• News
  • Mar 09, 2021

Will Korea Change Its Tax Laws to Keep Samsung Collection?

The late businessman LEE KUN-HEE

A group consisting of 12 South Korean arts organizations and eight former Ministers of Culture is lobbying the Korean government for the use of cultural assets as in-kind tax payments to prevent the overseas sale of the art collection of the late Samsung chairman Lee Kun-hee (1942–2020). Lee’s heirs are due to pay a record-high inheritance tax of KRW 11 trillion (USD 9.8 billion) by the end of April. 

The country’s most influential businessman, Lee, who died in October 2020, amassed around 13,000 art objects, comprised of antiques, and modern and contemporary art, with an estimated worth of over KRW 3 trillion (USD 2.7 billion). The group of cultural leaders, which also includes the Korean Fine Arts Association and Korean Museum Association, released a joint-statement on March 3 calling for the country’s National Assembly to “immediately amend in-kind tax payment laws,” according to The Korea Economic Daily. Under the current law, artworks cannot be used to pay taxes, though real-estate and securities are accepted in-kind. The group fears that the current structure de-incentivizes the donation of Lee’s collection of works by Western masters—such as paintings by Pablo Picasso, Marc Chagall, and Francis Bacon, among others—to domestic institutions. 

Described by the group as a unique opportunity for the Korean public to enjoy these masterpieces, the group believes that housing Lee’s collection in domestic arts institutions will also elevate the status of the country’s museums. At the same time, there are budgetary constraints for local museums to acquire these standout pieces. The value of Alberto Giacometti’s sculpture Tall Woman III (1960) in Lee’s collection, for example, is estimated at KRW 160 billion (USD 142 million), which is 33 times more than that of the annual art acquisition budget of Seoul’s National Museum of Modern and Contemporary Art (MMCA).

Lee’s collection of Korean antiques, including 30 deemed as National Treasures by the South Korean government, will likely be donated to institutions such as Seoul’s National Museum of Korea, due to a law that prohibits the overseas sale of domestically produced antiques.

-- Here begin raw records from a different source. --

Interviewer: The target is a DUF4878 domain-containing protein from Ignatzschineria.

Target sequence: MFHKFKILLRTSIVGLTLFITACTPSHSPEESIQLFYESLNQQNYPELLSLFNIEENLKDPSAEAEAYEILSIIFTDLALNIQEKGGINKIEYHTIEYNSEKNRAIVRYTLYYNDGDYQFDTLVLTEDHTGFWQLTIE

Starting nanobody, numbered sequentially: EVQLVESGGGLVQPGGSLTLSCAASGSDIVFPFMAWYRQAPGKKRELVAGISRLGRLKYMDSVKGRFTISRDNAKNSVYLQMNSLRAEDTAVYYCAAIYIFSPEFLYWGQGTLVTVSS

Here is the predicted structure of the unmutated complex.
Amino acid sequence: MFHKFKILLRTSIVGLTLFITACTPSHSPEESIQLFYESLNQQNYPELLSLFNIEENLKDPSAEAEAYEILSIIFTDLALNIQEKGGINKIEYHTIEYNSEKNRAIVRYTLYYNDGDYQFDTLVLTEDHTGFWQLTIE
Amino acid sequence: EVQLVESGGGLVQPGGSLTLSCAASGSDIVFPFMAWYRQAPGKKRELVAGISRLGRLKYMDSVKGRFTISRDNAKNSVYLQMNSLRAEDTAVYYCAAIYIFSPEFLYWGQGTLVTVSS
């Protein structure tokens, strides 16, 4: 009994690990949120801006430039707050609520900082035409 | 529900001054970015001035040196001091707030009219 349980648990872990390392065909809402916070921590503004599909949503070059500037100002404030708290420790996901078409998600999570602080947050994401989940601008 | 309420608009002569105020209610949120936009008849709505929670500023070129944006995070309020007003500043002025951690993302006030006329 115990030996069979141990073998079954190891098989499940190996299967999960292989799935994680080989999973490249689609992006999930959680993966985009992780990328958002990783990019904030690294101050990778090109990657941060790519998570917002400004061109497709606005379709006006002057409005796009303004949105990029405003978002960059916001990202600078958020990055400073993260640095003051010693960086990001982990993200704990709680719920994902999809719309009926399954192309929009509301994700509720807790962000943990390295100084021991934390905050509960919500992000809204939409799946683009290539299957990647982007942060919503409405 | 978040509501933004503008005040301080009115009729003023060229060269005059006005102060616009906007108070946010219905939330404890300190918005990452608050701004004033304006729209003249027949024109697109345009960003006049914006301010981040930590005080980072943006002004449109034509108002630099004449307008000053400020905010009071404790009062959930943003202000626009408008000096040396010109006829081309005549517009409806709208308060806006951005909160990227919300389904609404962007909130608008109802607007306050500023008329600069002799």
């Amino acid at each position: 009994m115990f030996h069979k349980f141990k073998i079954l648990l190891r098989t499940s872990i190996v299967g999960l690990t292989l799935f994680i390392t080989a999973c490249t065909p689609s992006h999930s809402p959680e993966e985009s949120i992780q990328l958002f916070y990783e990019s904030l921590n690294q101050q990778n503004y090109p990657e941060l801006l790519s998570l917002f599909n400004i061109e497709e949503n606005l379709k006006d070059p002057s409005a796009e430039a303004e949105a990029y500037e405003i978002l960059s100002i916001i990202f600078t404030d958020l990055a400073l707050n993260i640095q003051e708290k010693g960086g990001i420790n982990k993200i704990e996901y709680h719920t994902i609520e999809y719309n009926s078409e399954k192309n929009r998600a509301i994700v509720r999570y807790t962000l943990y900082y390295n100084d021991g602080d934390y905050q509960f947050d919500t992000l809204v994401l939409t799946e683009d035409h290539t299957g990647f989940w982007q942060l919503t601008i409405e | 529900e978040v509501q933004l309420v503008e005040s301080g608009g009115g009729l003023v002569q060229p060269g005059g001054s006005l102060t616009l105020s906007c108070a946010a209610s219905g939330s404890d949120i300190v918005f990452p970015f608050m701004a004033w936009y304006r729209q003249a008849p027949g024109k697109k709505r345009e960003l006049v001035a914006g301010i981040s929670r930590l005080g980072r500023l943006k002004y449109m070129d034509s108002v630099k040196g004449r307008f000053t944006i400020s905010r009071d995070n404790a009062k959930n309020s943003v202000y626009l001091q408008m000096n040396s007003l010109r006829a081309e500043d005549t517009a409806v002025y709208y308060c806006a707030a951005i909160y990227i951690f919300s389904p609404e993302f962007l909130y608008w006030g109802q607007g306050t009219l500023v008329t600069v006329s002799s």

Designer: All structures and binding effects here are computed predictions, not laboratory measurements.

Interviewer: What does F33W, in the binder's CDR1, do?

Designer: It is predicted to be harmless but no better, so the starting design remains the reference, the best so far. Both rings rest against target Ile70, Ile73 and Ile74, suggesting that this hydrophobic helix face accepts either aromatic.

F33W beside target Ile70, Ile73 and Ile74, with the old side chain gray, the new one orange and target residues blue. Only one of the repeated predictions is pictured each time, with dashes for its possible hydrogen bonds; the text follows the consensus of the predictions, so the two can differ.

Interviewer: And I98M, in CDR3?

Meanwhile, other sources reporting on talk from local art and business circles claim that the majority of Lee’s collection will be donated to the aforementioned museums as well as the family’s Leeum Samsung Museum of Art, in Seoul, and the Ho-Am Art Museum, in Yongin. According to Pulse News, Lee’s family will announce the results of the collection’s appraisal—which began in December 2020 and involved three appraisal groups—this week, while the family’s decision regarding the collection’s fate will be announced in due course.

Martine Ma is an editorial intern at ArtAsiaPacific.